I’ve done some searching in the Universidad de Cantabria‘s library looking for helping books for the Symbolic AI course of the Master Degree. I’ve found out and taken with me one which combines Fuzzy Symbolic and Genetic (sublcass of Evolutionary Computation) Artificial Intelligence to build Knowledge Base Systems.
Advances in Fuzzy Systems — Applications and Theory Vol. 19
Genetic Fuzzy Systems: Evolutionary Tuning and Learning of Fuzzy Knowledge Bases (Advances in Fuzzy Systems – Applications & Theory) (Paperback)

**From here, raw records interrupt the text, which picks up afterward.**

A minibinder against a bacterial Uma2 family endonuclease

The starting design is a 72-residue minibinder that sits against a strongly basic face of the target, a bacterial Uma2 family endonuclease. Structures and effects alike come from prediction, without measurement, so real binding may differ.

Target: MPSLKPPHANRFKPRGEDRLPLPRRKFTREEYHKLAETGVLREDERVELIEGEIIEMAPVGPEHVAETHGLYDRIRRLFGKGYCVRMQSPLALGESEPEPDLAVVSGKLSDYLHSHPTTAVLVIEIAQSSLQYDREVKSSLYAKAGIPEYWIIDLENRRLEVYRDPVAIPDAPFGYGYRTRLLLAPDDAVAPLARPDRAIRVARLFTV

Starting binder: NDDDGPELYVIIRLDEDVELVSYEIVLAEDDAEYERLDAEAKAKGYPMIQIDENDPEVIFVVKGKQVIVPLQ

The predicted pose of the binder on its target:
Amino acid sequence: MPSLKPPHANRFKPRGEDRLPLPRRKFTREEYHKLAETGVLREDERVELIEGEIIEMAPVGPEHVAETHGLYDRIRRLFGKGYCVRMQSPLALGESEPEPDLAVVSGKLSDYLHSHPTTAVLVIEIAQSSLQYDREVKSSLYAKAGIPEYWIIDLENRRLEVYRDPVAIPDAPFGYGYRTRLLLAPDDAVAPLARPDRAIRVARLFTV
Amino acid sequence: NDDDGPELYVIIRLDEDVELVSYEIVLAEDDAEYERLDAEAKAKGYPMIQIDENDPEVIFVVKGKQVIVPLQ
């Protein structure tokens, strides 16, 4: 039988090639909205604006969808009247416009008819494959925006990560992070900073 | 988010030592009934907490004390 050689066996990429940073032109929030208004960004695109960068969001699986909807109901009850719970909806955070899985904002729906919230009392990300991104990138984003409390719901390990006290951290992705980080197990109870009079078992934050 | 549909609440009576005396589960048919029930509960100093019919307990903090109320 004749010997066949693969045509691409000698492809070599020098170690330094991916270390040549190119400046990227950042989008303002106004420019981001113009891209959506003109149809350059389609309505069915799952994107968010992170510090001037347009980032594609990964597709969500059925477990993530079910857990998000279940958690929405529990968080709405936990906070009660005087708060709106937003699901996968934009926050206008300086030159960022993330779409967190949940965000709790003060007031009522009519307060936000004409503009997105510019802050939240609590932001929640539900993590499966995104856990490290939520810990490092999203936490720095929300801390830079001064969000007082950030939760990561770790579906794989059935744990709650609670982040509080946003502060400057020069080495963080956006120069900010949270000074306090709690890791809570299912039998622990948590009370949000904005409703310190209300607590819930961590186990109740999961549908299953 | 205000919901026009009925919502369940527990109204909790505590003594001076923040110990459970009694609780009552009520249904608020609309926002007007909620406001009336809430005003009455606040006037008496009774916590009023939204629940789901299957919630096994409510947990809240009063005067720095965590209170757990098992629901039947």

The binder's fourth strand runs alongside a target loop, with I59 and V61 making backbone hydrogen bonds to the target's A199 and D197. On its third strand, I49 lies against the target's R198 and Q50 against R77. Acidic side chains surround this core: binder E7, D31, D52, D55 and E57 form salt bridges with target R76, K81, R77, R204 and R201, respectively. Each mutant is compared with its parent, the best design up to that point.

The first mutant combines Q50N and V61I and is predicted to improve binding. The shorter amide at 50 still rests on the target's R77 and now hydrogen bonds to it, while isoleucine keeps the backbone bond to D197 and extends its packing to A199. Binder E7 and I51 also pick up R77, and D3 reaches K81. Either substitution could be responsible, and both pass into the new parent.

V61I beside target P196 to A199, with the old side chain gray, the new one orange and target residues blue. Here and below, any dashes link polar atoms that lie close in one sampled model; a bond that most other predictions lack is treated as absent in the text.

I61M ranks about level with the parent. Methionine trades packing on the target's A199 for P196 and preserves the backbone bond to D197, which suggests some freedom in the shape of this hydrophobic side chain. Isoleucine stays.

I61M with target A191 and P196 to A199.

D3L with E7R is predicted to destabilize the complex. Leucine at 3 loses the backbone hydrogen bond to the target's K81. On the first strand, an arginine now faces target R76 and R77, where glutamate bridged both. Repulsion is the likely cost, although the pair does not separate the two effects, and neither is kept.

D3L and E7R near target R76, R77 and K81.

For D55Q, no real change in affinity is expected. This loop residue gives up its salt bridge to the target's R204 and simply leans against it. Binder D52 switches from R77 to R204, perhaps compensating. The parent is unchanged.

by Oscar Cordon (Author), Francisco Herrera (Author), (SCI2S University of Granada, Spain); Frank Hoffmann (Author) (Royal Institute of Technology, Stockholm), Luis Magdalena (Author) (Universidad Politécnica de Madrid, Spain)
“Nowadays, one of the most important areas of application of fuzzy set theory as developed by Zadeh (1965) are fuzzy rule-based systems (FRBSs)…”
World Scientific Publishing Co. Pte. Ltd.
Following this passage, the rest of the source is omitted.